• Task requirements:
Transcribe exactly the lines below that begin at the line with "Leu103Tyr and Leu98Trp" and stop after the line with "## 10. Asn50Gln, Leu98Ser and Glu105Asp", leaving out every picture.

• Material provided:
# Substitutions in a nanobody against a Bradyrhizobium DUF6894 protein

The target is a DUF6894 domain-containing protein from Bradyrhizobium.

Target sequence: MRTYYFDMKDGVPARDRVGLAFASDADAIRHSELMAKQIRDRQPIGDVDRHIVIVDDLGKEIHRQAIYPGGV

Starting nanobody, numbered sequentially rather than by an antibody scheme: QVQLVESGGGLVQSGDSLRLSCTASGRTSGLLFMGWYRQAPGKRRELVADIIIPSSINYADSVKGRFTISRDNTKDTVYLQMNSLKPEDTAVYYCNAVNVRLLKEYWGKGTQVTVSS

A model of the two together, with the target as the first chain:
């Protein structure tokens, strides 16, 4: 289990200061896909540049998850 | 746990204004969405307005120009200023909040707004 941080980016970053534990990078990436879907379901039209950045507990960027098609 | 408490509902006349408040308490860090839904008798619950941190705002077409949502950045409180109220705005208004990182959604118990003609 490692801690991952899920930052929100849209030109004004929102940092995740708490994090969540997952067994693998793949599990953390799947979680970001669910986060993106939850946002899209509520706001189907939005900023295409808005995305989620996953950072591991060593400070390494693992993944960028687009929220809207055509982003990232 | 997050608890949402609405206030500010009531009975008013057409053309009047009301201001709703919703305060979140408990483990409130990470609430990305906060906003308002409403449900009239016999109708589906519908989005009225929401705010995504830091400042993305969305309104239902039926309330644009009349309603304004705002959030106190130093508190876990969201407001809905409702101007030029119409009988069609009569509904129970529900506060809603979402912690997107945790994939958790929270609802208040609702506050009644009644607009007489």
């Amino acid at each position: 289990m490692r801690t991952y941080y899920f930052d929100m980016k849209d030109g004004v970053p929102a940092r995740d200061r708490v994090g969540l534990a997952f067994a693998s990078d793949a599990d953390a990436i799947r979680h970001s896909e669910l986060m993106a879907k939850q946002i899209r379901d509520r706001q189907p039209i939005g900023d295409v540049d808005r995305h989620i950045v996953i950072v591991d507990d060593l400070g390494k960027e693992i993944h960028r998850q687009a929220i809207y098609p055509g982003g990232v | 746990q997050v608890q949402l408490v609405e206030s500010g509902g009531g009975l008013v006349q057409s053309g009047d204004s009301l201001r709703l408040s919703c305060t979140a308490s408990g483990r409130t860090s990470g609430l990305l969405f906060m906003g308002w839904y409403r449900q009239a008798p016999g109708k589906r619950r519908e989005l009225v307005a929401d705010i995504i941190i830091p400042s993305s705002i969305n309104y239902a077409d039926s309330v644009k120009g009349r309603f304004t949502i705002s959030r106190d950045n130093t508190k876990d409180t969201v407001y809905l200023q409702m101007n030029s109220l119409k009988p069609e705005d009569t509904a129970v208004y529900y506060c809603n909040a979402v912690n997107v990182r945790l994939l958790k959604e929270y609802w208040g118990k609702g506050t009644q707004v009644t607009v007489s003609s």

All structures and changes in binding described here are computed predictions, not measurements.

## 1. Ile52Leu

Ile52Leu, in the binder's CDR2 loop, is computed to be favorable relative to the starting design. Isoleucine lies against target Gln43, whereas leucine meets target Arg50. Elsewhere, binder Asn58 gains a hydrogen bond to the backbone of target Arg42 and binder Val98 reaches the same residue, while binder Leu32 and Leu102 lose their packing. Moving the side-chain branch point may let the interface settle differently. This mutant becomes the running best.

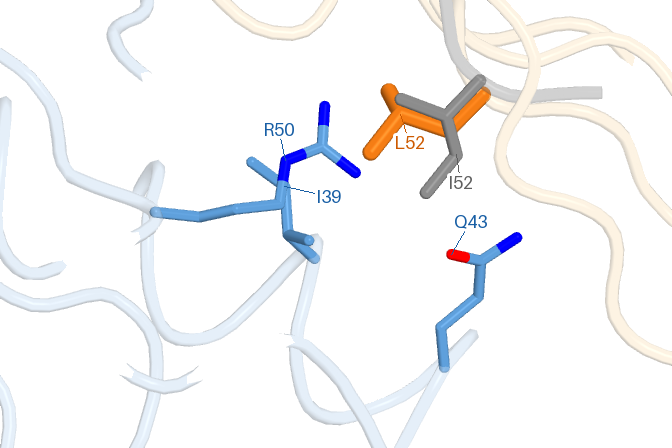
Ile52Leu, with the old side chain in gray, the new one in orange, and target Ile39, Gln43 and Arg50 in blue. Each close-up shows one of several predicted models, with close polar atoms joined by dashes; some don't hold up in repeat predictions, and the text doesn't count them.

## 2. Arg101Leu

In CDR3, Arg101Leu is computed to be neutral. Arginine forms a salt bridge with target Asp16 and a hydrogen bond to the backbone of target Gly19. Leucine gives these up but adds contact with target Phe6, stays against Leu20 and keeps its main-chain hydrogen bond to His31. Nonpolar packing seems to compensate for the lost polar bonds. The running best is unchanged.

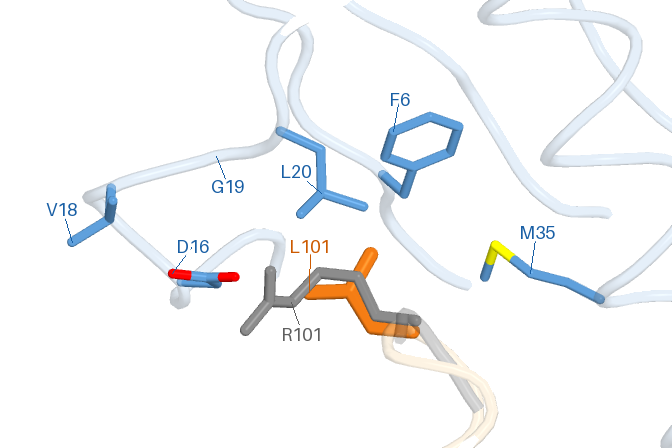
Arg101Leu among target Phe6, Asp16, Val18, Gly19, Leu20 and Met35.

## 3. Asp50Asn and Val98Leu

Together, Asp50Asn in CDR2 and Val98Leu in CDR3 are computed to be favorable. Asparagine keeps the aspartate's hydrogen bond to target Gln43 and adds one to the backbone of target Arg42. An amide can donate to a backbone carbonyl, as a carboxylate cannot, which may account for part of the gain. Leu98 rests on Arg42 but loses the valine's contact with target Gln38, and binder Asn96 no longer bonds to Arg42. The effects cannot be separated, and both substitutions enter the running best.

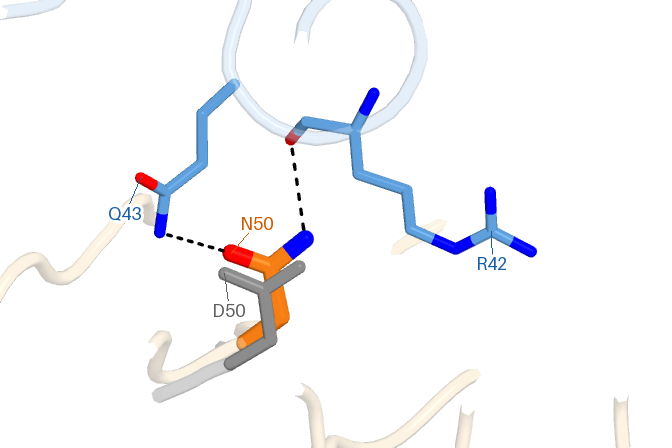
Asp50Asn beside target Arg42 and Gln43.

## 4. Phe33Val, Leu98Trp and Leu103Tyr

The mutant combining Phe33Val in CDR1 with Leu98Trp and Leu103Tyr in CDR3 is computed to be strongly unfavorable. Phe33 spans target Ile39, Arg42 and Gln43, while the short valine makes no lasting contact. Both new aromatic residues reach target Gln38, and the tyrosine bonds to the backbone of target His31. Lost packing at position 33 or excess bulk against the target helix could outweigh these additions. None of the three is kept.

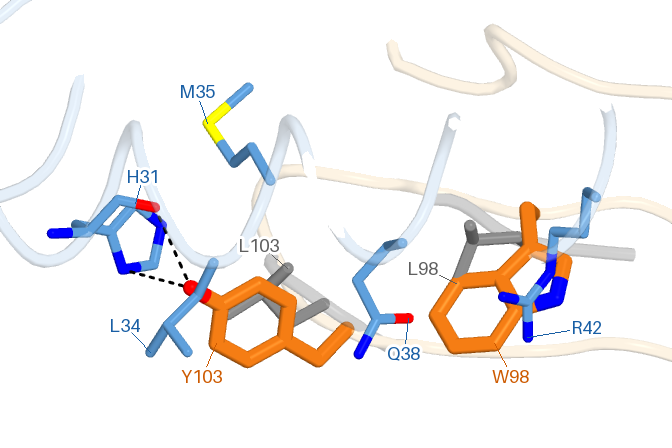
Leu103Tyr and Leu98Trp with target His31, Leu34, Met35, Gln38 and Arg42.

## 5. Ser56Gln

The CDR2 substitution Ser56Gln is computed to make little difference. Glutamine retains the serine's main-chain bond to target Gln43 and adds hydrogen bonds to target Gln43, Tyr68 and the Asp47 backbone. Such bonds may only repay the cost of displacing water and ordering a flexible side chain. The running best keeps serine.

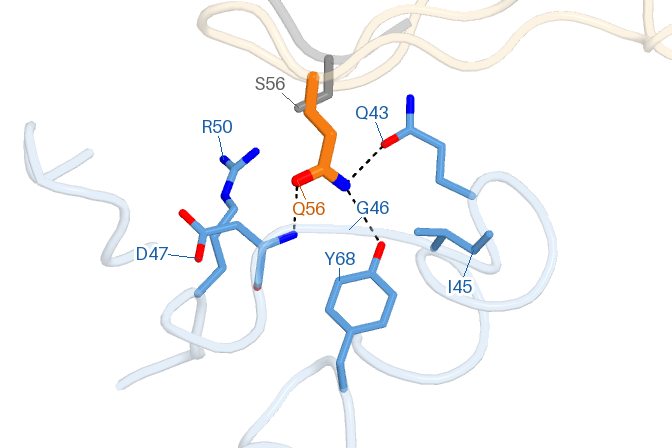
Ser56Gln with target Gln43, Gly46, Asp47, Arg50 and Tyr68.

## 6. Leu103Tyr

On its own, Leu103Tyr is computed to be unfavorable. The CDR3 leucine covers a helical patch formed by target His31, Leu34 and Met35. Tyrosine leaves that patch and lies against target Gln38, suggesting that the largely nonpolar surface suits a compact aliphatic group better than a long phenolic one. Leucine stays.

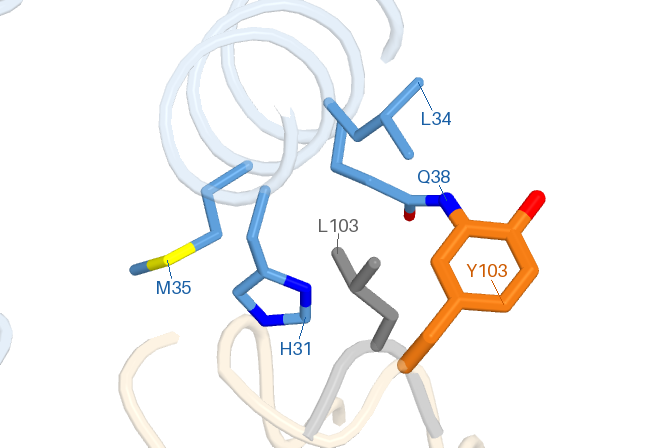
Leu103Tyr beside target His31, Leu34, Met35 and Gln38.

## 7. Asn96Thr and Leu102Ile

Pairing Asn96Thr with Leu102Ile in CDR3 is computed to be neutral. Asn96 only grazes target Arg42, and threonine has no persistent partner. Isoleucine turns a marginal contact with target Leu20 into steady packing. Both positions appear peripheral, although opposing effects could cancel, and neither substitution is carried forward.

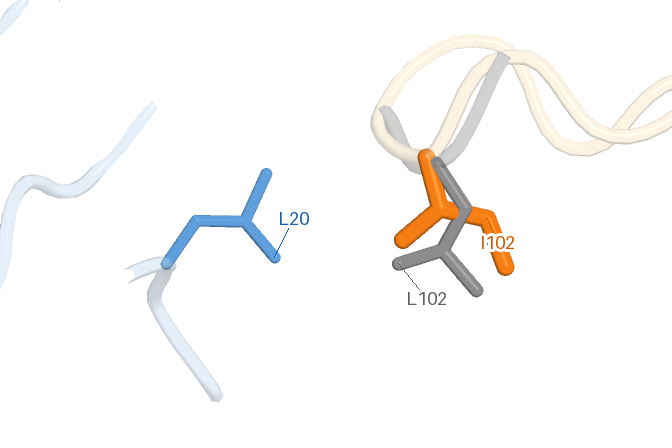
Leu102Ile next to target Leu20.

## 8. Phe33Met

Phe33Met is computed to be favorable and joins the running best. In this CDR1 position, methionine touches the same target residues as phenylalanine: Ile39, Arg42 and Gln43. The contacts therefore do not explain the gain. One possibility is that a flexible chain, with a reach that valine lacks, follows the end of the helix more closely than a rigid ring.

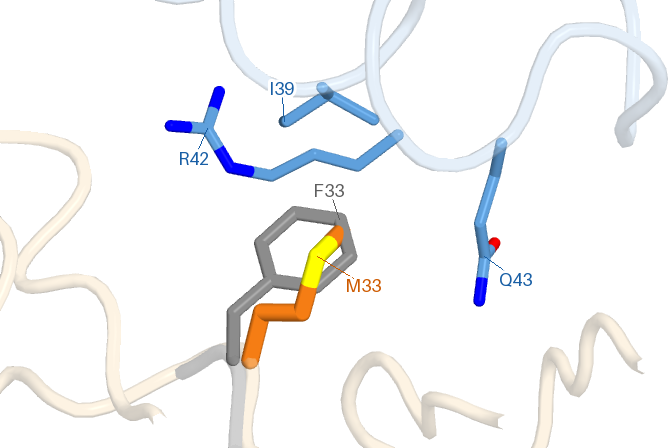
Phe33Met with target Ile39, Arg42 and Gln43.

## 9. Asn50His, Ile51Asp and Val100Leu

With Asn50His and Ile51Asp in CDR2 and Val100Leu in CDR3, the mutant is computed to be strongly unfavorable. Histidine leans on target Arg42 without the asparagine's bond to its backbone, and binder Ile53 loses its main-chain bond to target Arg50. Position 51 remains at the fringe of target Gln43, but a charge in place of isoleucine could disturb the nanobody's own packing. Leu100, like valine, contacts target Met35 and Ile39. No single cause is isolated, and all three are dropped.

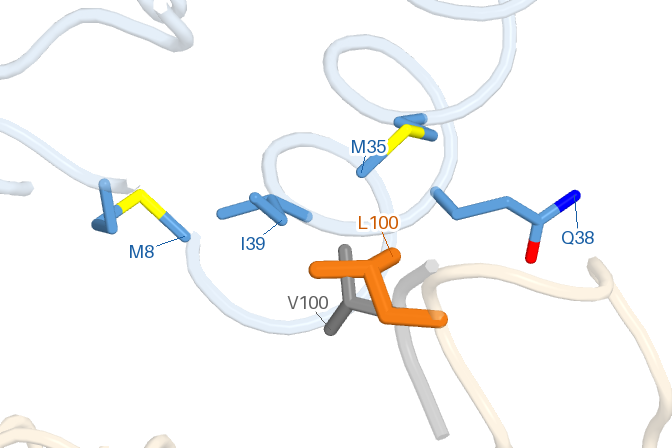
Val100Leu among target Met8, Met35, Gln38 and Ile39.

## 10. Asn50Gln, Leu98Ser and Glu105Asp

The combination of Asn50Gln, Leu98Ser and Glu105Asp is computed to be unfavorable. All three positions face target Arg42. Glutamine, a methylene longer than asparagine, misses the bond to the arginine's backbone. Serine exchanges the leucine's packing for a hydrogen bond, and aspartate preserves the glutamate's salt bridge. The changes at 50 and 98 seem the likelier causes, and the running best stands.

• Task response:
Leu103Tyr and Leu98Trp with target His31, Leu34, Met35, Gln38 and Arg42.

## 5. Ser56Gln

The CDR2 substitution Ser56Gln is computed to make little difference. Glutamine retains the serine's main-chain bond to target Gln43 and adds hydrogen bonds to target Gln43, Tyr68 and the Asp47 backbone. Such bonds may only repay the cost of displacing water and ordering a flexible side chain. The running best keeps serine.

Ser56Gln with target Gln43, Gly46, Asp47, Arg50 and Tyr68.

## 6. Leu103Tyr

On its own, Leu103Tyr is computed to be unfavorable. The CDR3 leucine covers a helical patch formed by target His31, Leu34 and Met35. Tyrosine leaves that patch and lies against target Gln38, suggesting that the largely nonpolar surface suits a compact aliphatic group better than a long phenolic one. Leucine stays.

Leu103Tyr beside target His31, Leu34, Met35 and Gln38.

## 7. Asn96Thr and Leu102Ile

Pairing Asn96Thr with Leu102Ile in CDR3 is computed to be neutral. Asn96 only grazes target Arg42, and threonine has no persistent partner. Isoleucine turns a marginal contact with target Leu20 into steady packing. Both positions appear peripheral, although opposing effects could cancel, and neither substitution is carried forward.

Leu102Ile next to target Leu20.

## 8. Phe33Met

Phe33Met is computed to be favorable and joins the running best. In this CDR1 position, methionine touches the same target residues as phenylalanine: Ile39, Arg42 and Gln43. The contacts therefore do not explain the gain. One possibility is that a flexible chain, with a reach that valine lacks, follows the end of the helix more closely than a rigid ring.

Phe33Met with target Ile39, Arg42 and Gln43.

## 9. Asn50His, Ile51Asp and Val100Leu

With Asn50His and Ile51Asp in CDR2 and Val100Leu in CDR3, the mutant is computed to be strongly unfavorable. Histidine leans on target Arg42 without the asparagine's bond to its backbone, and binder Ile53 loses its main-chain bond to target Arg50. Position 51 remains at the fringe of target Gln43, but a charge in place of isoleucine could disturb the nanobody's own packing. Leu100, like valine, contacts target Met35 and Ile39. No single cause is isolated, and all three are dropped.

Val100Leu among target Met8, Met35, Gln38 and Ile39.

## 10. Asn50Gln, Leu98Ser and Glu105Asp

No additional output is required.